> **What you have to do**:
Wherever the word "text" appears in a line of the records, copy that line.

───

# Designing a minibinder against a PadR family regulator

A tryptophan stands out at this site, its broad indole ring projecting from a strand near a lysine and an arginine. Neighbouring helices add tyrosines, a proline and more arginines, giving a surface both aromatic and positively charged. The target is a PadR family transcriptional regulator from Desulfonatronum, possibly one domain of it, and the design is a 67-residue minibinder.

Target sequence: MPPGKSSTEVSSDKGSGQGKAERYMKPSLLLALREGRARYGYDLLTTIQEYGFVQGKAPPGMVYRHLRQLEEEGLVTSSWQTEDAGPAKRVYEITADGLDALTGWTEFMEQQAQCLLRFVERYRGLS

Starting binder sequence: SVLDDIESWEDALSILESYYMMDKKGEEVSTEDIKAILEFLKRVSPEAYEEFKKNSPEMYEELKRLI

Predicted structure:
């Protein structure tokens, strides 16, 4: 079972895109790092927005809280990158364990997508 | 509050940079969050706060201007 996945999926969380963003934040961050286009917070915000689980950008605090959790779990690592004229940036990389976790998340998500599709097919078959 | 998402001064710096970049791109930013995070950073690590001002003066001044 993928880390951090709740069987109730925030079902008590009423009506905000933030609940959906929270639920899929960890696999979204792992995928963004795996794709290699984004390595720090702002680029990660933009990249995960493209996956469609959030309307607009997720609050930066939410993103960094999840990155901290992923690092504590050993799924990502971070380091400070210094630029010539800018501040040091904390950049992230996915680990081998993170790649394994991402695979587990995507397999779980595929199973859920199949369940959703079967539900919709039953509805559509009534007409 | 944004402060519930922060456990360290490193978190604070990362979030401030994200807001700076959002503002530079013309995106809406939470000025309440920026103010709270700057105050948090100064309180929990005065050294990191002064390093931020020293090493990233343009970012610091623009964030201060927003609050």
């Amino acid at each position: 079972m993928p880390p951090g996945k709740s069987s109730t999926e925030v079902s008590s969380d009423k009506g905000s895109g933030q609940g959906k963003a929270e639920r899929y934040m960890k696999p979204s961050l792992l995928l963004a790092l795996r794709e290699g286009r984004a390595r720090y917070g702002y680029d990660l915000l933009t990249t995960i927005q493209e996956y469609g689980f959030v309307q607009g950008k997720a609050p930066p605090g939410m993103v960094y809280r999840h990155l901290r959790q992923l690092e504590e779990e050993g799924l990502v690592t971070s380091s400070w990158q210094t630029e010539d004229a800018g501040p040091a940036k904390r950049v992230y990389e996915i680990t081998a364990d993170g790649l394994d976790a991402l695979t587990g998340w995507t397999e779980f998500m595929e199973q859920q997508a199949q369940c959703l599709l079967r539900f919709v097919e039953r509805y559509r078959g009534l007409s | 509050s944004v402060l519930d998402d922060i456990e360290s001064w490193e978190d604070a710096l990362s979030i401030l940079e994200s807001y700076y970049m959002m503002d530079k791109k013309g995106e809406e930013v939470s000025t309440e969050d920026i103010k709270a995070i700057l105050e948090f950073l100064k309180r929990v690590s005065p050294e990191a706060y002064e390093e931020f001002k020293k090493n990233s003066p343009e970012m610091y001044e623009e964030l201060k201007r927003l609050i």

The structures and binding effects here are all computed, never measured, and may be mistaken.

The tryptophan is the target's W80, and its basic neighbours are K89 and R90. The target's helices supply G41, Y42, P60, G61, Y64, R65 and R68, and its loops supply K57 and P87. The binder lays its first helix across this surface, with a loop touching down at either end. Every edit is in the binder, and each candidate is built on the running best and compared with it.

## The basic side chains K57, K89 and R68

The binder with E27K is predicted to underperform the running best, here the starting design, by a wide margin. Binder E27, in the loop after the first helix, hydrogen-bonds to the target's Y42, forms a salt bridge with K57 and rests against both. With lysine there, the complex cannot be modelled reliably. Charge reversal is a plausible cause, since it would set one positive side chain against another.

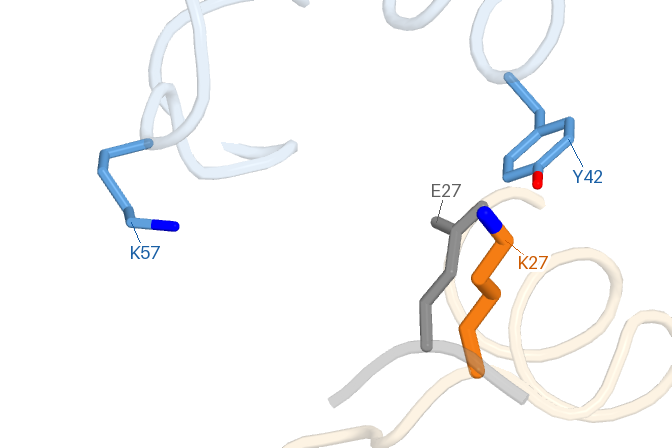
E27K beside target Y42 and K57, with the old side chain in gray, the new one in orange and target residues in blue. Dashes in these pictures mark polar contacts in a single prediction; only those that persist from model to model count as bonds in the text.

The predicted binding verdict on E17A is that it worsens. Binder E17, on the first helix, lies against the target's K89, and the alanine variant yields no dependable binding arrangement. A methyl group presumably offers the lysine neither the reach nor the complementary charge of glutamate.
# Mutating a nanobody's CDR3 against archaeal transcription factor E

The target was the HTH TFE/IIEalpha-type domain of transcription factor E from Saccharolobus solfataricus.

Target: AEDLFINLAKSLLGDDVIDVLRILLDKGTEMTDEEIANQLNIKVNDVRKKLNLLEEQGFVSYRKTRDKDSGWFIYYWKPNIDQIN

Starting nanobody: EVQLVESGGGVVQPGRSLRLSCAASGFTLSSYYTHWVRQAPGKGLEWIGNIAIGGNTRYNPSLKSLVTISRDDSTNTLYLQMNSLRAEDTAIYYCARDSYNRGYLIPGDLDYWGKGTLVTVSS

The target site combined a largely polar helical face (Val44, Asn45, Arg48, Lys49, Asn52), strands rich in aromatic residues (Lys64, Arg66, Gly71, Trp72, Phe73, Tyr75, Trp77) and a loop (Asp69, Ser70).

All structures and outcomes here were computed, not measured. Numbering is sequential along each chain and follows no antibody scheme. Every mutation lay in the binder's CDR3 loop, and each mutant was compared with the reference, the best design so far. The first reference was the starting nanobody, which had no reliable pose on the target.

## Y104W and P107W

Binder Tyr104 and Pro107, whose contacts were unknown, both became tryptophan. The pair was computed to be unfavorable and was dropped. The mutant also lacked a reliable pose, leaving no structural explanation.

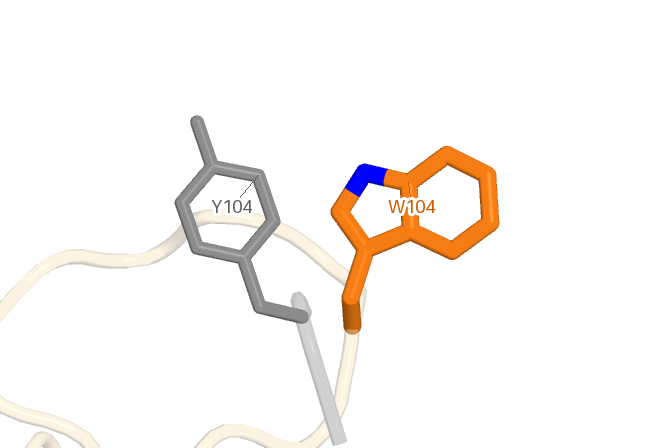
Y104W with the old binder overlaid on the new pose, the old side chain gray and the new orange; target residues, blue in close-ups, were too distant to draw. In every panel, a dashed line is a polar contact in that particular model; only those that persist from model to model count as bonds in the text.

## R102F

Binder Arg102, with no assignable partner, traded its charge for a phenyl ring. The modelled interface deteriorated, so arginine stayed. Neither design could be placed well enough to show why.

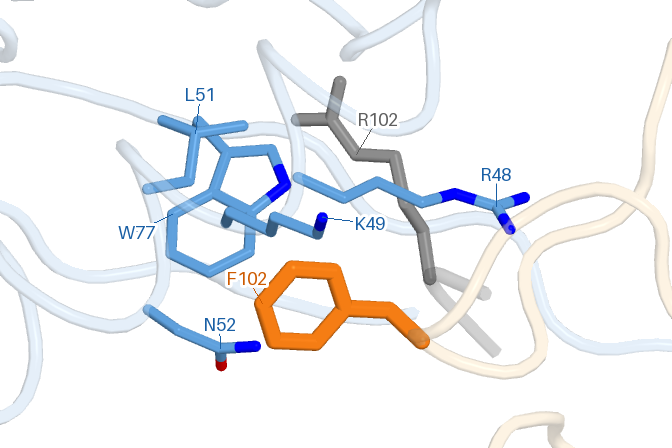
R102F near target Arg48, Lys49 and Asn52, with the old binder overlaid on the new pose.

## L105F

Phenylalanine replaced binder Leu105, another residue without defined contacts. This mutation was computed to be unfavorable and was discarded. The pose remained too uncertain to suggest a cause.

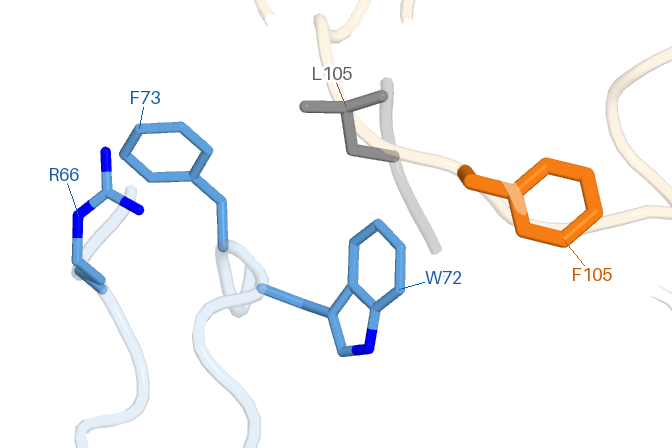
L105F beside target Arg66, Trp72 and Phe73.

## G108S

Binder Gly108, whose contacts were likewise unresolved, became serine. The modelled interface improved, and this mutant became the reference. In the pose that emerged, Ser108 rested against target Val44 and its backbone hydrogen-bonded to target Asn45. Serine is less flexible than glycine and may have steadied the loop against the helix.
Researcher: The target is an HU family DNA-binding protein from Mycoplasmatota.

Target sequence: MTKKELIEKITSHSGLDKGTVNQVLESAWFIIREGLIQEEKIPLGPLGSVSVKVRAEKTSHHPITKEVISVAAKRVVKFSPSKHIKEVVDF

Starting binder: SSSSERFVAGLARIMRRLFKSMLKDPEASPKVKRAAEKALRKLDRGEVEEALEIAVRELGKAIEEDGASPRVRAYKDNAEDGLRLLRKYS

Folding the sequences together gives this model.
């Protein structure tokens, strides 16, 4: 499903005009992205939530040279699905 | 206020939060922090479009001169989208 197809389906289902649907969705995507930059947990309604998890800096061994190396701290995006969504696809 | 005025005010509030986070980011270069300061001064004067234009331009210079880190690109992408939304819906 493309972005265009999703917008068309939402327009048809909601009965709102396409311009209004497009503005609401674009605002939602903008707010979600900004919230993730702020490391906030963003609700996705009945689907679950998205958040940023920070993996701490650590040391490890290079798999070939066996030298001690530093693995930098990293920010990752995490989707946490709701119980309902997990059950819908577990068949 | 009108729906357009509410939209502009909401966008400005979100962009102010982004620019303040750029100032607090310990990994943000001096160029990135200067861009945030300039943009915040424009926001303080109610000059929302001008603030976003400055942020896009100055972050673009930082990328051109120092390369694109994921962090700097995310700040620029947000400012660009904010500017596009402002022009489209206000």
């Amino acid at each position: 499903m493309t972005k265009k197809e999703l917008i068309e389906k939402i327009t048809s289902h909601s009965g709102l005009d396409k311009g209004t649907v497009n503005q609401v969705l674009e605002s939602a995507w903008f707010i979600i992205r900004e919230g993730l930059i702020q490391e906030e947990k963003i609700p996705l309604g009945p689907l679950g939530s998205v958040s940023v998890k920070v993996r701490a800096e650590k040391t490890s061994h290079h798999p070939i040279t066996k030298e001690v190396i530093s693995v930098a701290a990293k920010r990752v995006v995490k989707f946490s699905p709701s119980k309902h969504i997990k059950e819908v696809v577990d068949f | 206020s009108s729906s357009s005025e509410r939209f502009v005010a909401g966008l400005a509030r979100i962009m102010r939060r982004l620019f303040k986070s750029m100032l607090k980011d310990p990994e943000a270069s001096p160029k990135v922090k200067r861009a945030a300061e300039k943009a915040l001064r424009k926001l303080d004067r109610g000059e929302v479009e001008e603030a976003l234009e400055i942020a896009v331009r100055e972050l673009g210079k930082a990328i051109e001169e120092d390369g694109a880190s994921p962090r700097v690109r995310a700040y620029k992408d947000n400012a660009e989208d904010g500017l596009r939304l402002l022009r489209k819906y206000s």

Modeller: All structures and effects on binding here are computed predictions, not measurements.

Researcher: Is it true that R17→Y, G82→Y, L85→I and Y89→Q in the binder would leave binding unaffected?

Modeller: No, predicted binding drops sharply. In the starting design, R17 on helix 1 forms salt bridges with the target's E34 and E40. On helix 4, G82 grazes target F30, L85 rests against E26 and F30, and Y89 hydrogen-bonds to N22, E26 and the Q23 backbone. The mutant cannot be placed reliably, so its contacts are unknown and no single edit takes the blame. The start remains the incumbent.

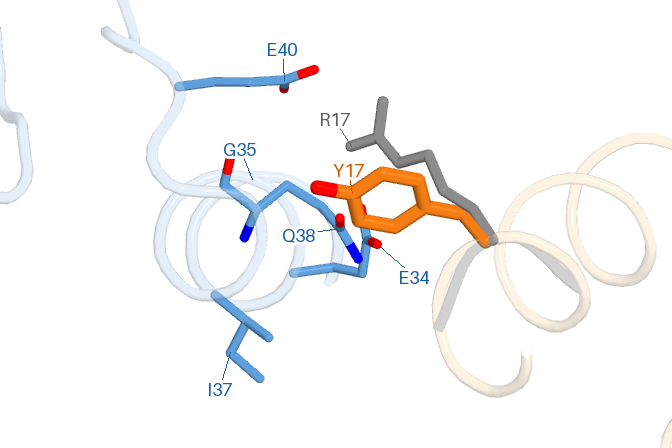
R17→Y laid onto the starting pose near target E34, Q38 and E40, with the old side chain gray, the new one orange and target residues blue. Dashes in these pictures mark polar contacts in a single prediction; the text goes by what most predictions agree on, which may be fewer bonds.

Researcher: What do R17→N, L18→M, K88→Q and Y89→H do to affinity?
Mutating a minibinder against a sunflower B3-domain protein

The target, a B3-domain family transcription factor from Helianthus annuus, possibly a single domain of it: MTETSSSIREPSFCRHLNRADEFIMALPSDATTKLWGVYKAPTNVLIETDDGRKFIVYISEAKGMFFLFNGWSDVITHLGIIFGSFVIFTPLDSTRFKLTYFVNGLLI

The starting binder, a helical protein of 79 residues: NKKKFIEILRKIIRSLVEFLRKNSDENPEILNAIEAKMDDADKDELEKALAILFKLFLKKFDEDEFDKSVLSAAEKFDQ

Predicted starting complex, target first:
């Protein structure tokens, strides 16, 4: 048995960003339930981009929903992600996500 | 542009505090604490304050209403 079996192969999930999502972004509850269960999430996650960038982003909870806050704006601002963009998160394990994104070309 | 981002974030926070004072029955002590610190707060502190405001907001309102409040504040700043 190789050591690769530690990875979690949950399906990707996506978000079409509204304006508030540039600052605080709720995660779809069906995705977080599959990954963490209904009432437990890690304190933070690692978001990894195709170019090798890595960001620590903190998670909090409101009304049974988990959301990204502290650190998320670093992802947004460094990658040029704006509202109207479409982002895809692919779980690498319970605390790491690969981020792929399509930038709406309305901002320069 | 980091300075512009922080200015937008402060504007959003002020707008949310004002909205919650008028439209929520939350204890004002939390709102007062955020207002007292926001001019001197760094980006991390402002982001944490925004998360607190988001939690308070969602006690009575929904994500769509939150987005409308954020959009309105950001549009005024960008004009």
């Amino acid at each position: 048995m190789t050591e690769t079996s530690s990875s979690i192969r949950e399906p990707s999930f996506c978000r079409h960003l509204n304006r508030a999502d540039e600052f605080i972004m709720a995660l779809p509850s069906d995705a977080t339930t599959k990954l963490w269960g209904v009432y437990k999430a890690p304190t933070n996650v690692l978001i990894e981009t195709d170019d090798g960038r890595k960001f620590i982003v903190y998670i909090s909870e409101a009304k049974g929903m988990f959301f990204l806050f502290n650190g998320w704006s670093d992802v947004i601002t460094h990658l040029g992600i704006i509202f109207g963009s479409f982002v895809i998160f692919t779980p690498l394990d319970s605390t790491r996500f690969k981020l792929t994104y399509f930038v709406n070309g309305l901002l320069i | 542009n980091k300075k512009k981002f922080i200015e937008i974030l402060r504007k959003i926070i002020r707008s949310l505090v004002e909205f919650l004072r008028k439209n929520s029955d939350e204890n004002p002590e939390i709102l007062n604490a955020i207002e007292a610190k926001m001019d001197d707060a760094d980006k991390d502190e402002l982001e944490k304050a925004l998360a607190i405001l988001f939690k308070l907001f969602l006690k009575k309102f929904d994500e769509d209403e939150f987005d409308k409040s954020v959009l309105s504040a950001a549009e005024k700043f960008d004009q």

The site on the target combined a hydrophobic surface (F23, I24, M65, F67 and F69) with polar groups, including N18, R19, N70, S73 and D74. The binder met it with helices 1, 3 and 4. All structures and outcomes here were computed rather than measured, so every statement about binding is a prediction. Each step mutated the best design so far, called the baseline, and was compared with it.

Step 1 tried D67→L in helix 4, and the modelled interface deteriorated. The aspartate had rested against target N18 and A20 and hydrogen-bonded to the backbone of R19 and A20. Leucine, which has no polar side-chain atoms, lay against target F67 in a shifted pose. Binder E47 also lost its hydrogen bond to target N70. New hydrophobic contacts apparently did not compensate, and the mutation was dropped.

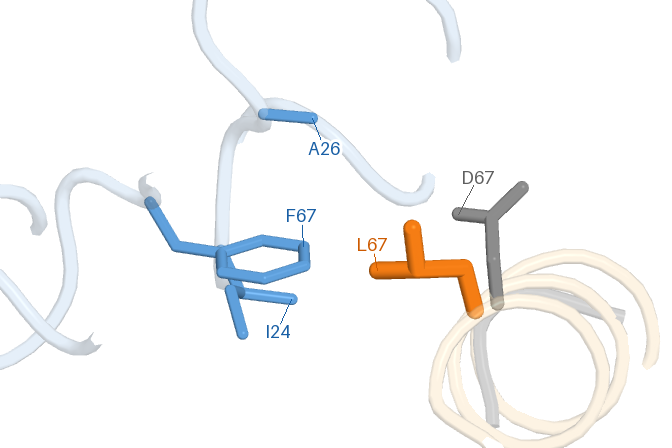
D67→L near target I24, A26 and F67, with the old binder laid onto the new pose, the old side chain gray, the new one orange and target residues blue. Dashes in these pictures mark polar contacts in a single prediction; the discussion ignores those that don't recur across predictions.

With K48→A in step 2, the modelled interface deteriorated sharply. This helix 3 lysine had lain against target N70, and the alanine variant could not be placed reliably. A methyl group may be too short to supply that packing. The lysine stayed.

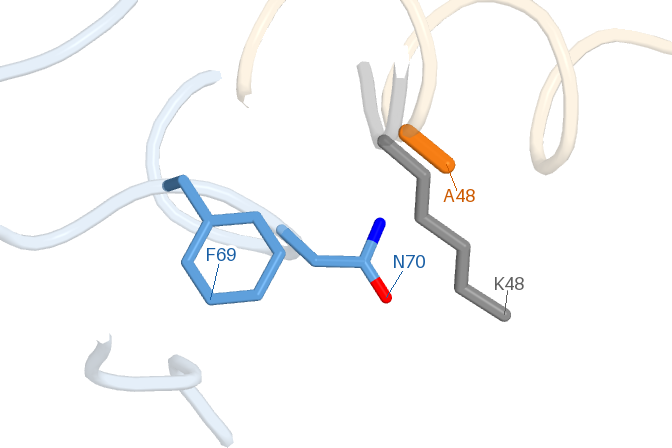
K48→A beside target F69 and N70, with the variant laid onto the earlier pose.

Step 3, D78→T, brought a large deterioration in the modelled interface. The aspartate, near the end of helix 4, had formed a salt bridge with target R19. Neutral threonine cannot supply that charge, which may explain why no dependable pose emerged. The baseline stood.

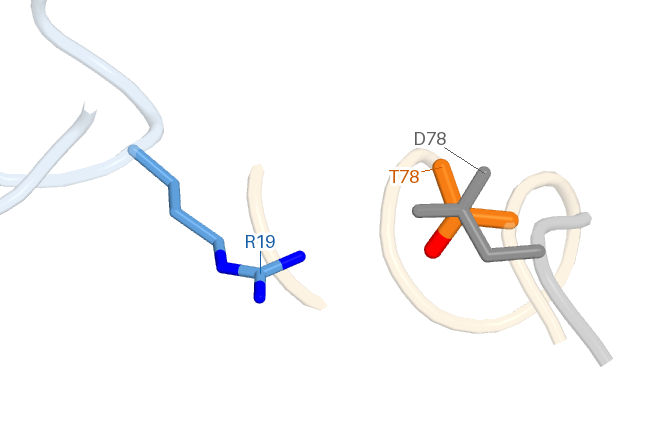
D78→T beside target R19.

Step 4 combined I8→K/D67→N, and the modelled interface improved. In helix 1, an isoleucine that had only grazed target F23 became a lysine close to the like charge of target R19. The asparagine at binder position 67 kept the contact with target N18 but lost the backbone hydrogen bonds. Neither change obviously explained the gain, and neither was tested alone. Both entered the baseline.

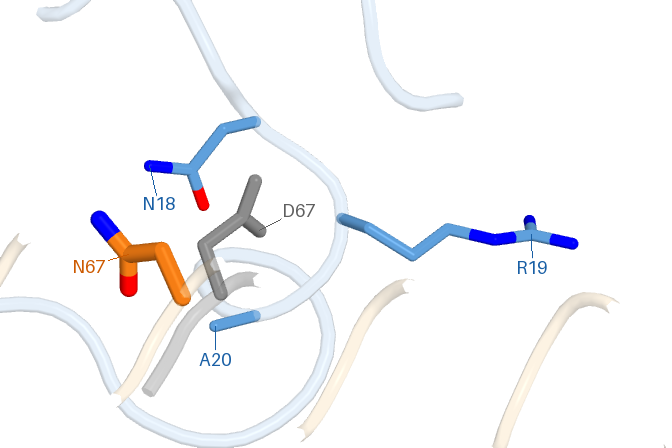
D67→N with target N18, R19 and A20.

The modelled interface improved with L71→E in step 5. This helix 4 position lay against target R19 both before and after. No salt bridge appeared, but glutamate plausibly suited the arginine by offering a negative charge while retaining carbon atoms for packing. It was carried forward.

───

> **Result for this task**:
E27K beside target Y42 and K57, with the old side chain in gray, the new one in orange and target residues in blue. Dashes in these pictures mark polar contacts in a single prediction; only those that persist from model to model count as bonds in the text.
Y104W with the old binder overlaid on the new pose, the old side chain gray and the new orange; target residues, blue in close-ups, were too distant to draw. In every panel, a dashed line is a polar contact in that particular model; only those that persist from model to model count as bonds in the text.
R17→Y laid onto the starting pose near target E34, Q38 and E40, with the old side chain gray, the new one orange and target residues blue. Dashes in these pictures mark polar contacts in a single prediction; the text goes by what most predictions agree on, which may be fewer bonds.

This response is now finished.